= Aim of the exercise =
Every line from the one containing "L52I+F100I near target" to the end of the listing below should be transcribed exactly, and no line outside that span should appear.

Start of Data in this exercise

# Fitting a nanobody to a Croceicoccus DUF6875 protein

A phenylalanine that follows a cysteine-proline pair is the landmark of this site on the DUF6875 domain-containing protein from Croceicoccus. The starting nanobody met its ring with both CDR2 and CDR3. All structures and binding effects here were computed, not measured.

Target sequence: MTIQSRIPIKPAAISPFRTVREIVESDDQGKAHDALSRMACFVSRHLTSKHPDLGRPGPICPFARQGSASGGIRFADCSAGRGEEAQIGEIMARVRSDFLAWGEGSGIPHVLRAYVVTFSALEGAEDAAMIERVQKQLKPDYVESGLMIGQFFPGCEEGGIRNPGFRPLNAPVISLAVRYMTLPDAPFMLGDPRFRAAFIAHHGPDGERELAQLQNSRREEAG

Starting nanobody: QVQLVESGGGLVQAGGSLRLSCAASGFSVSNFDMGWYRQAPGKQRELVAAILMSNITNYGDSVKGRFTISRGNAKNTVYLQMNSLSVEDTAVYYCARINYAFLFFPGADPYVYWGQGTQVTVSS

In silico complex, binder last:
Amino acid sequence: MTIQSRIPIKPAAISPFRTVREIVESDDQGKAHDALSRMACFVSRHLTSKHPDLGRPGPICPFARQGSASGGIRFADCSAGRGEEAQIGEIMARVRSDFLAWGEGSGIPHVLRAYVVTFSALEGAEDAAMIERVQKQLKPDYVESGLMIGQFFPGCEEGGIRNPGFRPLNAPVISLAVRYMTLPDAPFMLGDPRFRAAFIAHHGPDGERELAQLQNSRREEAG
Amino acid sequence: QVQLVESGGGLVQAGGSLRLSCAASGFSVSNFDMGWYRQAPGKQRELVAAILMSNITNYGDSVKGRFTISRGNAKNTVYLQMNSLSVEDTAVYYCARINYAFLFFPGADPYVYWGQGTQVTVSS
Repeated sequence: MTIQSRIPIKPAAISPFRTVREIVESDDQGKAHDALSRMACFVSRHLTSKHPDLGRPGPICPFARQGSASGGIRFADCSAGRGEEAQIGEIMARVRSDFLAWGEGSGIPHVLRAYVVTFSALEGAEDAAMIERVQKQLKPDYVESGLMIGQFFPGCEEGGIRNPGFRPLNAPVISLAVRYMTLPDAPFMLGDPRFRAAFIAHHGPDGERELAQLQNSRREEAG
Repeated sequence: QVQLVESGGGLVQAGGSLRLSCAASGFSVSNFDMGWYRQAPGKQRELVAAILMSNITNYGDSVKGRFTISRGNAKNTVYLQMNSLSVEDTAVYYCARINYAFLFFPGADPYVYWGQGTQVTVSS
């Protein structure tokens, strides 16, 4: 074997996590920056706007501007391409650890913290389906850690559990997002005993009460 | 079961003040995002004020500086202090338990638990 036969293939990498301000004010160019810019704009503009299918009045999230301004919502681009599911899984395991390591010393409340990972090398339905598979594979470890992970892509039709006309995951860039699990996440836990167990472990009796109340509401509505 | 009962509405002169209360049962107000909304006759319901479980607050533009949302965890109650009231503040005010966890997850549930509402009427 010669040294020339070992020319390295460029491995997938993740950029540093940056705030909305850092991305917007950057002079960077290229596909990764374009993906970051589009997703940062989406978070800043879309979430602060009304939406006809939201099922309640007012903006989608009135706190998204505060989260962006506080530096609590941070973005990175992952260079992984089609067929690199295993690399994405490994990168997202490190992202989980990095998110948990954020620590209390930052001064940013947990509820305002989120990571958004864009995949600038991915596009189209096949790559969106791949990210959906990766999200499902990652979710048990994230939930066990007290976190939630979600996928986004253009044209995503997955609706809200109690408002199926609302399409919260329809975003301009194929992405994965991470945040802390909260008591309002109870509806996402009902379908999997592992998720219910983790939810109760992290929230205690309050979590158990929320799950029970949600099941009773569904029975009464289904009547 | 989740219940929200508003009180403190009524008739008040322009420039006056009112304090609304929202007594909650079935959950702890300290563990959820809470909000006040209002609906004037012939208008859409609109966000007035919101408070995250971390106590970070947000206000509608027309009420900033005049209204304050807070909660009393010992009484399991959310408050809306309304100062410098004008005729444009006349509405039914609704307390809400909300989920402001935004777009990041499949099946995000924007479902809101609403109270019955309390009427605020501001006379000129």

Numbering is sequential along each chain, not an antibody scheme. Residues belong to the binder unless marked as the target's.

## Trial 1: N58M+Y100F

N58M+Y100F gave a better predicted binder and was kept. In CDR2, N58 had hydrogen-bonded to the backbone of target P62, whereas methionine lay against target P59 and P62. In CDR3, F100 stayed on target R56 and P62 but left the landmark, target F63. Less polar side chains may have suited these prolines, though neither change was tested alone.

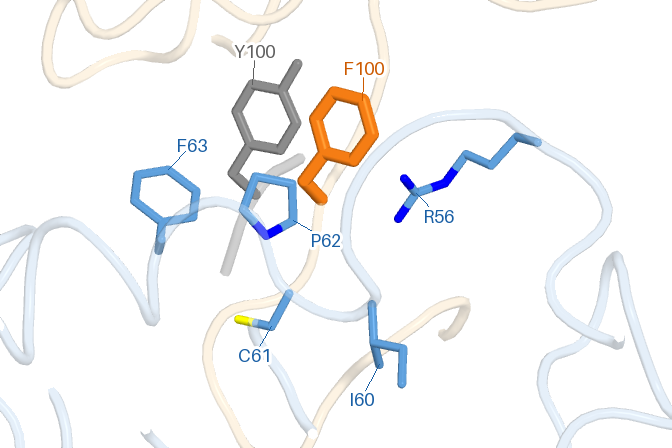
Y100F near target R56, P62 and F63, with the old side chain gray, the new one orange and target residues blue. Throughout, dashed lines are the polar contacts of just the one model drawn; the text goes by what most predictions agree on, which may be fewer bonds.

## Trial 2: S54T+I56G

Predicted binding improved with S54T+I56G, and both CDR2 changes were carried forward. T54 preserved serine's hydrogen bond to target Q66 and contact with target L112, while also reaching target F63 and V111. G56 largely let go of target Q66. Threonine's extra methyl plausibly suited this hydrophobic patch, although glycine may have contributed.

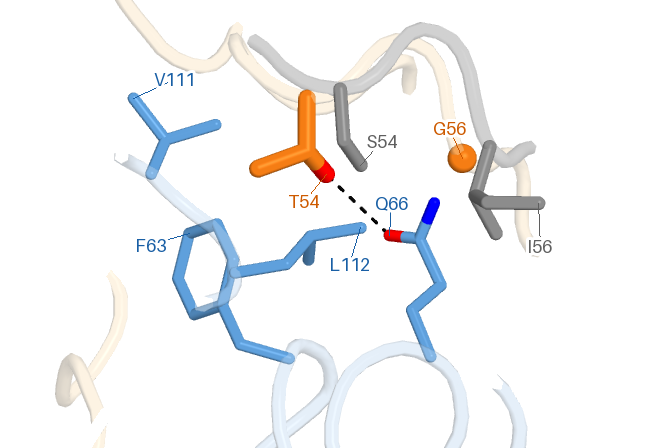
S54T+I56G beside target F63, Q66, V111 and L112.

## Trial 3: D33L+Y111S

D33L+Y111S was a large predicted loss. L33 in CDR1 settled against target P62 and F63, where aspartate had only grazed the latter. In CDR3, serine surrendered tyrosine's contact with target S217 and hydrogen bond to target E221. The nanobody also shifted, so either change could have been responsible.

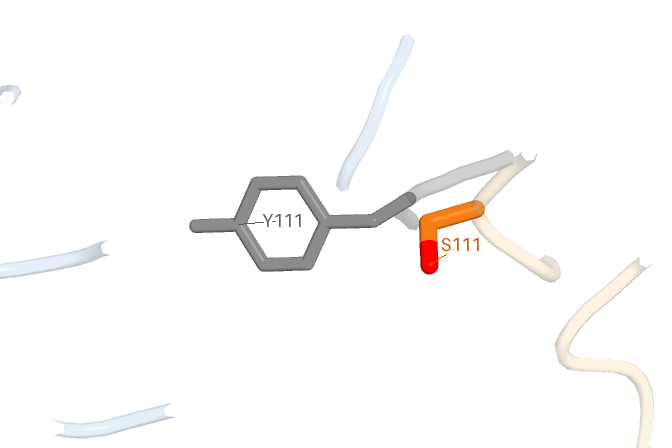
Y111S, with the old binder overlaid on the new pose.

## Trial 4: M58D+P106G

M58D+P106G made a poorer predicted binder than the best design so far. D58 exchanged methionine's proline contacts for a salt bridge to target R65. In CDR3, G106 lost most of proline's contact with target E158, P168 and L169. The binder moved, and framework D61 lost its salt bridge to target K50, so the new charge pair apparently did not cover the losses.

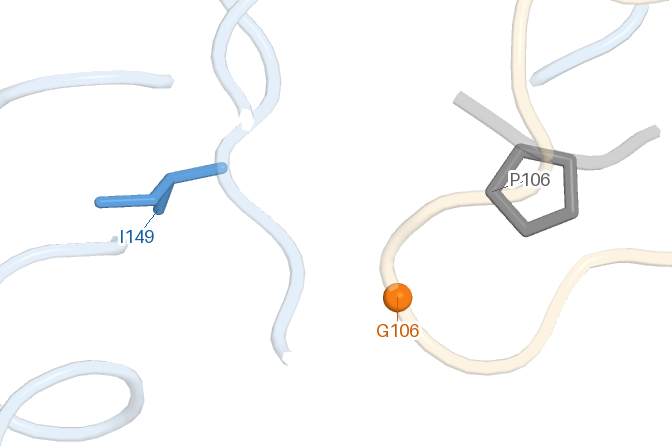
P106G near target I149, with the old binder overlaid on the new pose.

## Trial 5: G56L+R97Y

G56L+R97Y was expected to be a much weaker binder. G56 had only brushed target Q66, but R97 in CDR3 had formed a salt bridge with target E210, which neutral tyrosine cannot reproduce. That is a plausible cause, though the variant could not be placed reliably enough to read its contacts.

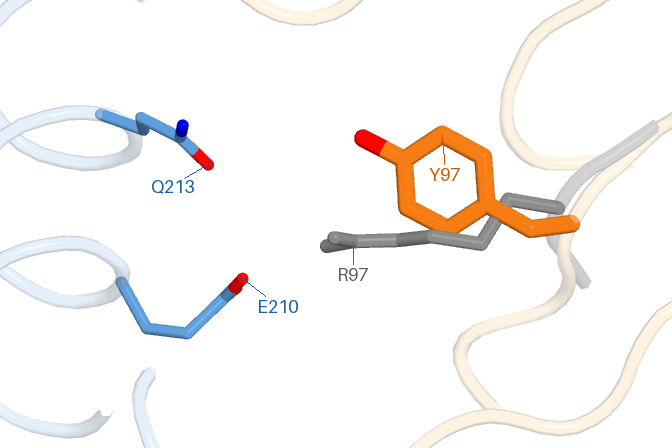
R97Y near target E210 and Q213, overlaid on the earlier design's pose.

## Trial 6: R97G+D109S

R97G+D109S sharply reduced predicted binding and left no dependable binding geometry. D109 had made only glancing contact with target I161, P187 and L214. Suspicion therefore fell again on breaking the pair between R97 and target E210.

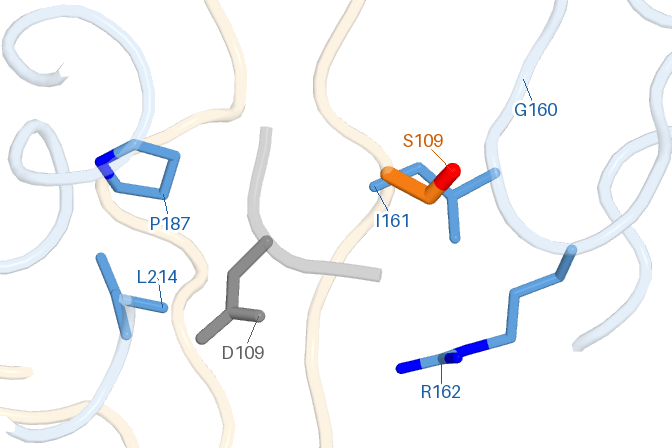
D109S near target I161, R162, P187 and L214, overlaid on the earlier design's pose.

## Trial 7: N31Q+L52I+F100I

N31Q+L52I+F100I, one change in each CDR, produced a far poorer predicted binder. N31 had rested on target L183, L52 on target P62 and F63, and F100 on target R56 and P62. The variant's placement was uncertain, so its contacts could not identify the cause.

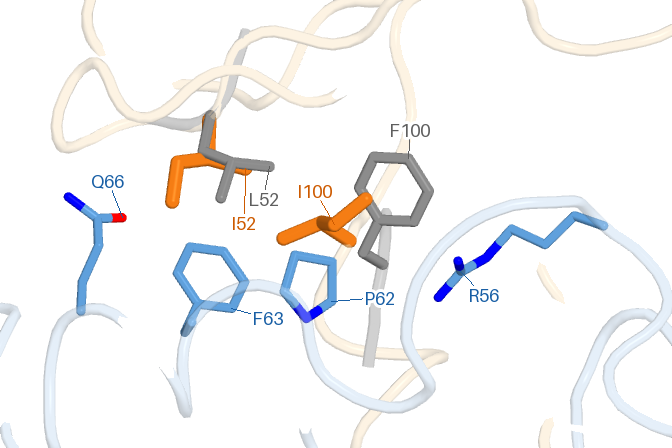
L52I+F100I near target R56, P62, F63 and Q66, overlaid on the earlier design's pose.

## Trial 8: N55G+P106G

End of Data in this exercise

= Answer to the problem =
L52I+F100I near target R56, P62, F63 and Q66, overlaid on the earlier design's pose.

## Trial 8: N55G+P106G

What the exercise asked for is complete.